Each line of the entries that mentions the string "binder" needs to be reported.
Supplied data section start
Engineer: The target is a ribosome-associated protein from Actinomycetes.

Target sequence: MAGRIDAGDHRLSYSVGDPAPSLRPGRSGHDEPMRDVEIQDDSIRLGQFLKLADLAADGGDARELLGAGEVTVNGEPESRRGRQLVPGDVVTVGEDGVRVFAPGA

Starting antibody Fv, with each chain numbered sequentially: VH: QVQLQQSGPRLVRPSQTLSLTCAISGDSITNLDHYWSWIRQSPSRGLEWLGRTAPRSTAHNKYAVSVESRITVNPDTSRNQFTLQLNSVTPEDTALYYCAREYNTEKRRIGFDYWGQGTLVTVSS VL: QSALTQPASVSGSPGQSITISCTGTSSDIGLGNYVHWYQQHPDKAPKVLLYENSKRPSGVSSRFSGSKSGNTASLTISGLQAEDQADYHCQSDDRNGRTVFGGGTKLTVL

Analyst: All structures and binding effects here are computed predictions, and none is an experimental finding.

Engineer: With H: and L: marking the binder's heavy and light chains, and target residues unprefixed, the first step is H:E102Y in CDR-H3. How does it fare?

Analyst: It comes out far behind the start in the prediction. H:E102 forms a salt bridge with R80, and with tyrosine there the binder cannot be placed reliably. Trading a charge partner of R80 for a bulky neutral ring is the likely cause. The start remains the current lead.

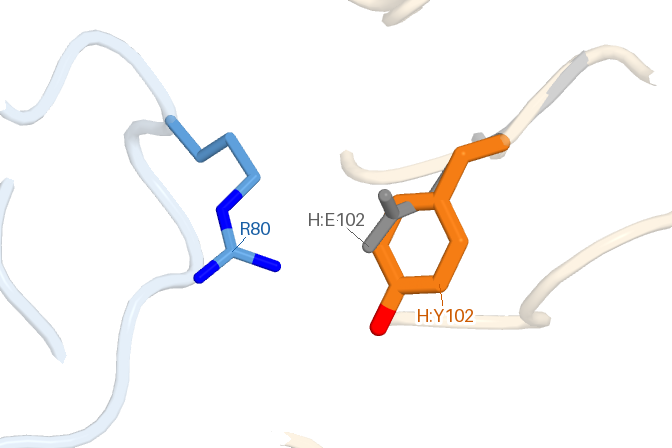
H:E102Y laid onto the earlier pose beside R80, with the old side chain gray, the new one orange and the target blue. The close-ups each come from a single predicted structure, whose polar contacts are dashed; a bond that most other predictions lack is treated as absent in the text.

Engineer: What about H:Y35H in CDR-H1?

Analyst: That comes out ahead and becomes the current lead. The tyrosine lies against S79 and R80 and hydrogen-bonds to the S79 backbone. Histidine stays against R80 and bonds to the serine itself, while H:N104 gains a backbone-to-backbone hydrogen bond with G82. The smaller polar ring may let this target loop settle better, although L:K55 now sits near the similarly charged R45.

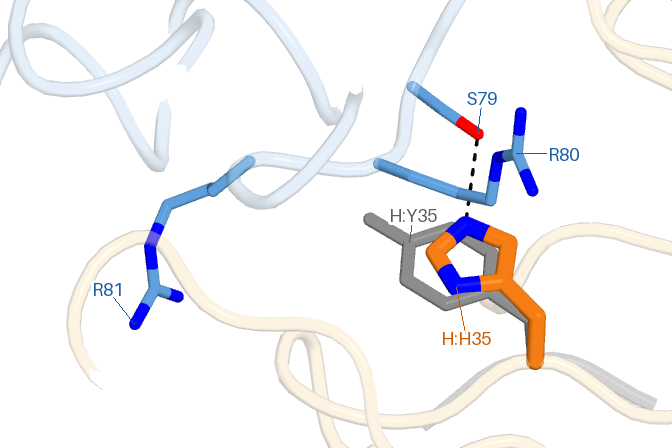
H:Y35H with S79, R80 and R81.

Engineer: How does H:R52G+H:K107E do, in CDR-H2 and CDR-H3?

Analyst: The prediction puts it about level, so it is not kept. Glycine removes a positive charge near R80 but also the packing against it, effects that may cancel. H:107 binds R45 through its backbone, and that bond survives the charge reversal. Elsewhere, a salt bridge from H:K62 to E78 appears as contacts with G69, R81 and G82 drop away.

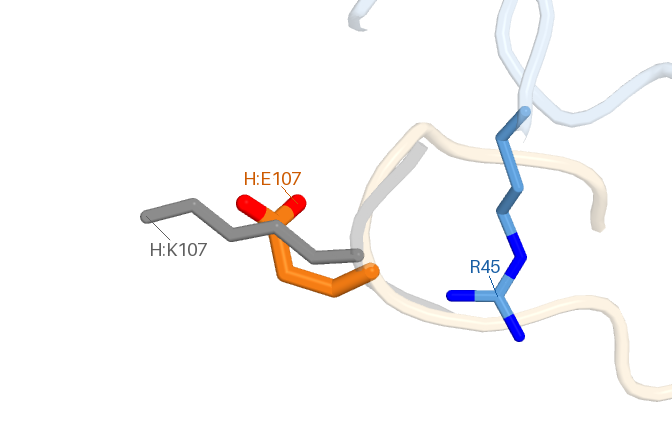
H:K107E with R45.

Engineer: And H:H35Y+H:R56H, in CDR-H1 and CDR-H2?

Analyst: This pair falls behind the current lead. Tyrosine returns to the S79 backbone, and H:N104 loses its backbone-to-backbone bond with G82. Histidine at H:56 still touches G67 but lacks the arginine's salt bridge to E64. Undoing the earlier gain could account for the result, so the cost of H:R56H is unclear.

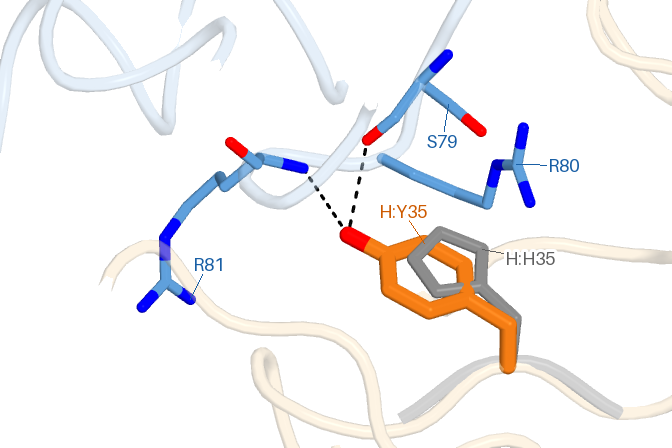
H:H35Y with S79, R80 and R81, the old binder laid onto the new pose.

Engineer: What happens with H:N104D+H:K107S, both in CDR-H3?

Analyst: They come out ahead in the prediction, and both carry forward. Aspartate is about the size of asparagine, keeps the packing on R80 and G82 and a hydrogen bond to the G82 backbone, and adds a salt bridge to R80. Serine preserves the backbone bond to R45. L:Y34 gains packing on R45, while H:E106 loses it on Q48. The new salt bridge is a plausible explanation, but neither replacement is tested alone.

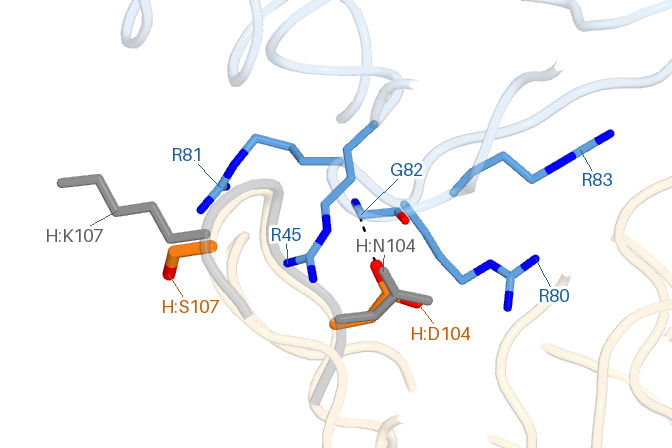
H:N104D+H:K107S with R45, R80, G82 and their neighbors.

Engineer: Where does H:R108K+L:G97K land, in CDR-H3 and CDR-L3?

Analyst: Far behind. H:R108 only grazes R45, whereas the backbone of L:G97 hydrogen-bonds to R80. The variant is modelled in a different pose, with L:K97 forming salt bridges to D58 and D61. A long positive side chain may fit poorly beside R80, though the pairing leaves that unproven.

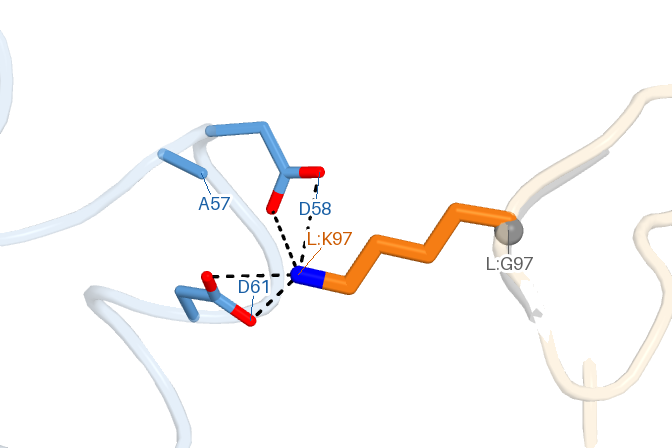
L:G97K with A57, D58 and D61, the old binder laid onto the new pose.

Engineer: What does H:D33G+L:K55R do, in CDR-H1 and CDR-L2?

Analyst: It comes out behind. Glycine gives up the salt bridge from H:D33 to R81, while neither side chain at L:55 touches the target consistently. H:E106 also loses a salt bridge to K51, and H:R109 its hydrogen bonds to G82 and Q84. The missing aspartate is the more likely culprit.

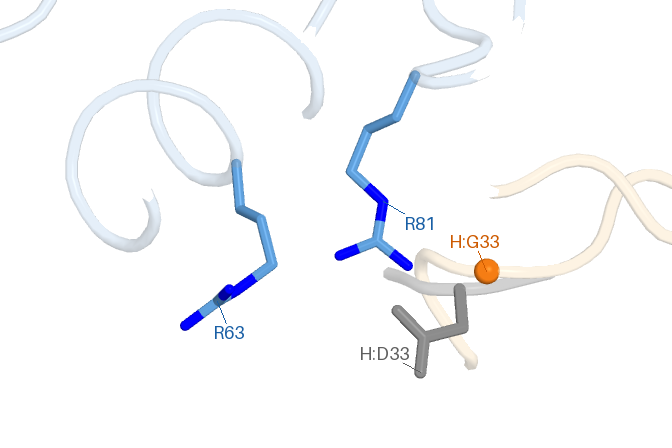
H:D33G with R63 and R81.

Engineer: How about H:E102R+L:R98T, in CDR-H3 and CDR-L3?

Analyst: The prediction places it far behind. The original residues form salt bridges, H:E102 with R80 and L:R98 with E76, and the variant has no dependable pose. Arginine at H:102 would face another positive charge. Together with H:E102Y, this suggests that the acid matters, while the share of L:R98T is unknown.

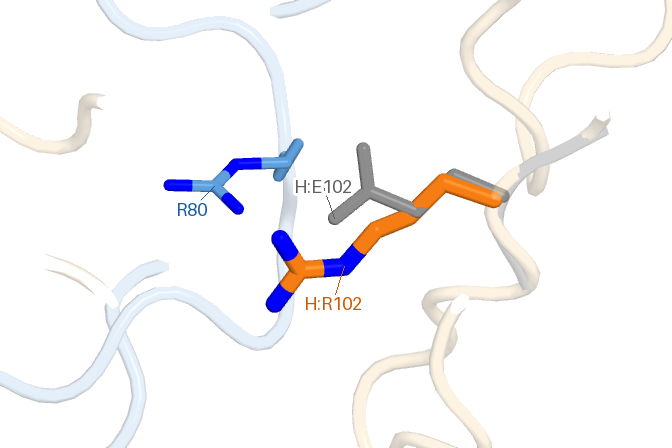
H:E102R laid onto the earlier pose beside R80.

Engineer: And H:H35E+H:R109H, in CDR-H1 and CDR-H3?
Supplied data section end
Answer to the problem:
Engineer: With H: and L: marking the binder's heavy and light chains, and target residues unprefixed, the first step is H:E102Y in CDR-H3. How does it fare?
Analyst: It comes out far behind the start in the prediction. H:E102 forms a salt bridge with R80, and with tyrosine there the binder cannot be placed reliably. Trading a charge partner of R80 for a bulky neutral ring is the likely cause. The start remains the current lead.
H:H35Y with S79, R80 and R81, the old binder laid onto the new pose.
L:G97K with A57, D58 and D61, the old binder laid onto the new pose.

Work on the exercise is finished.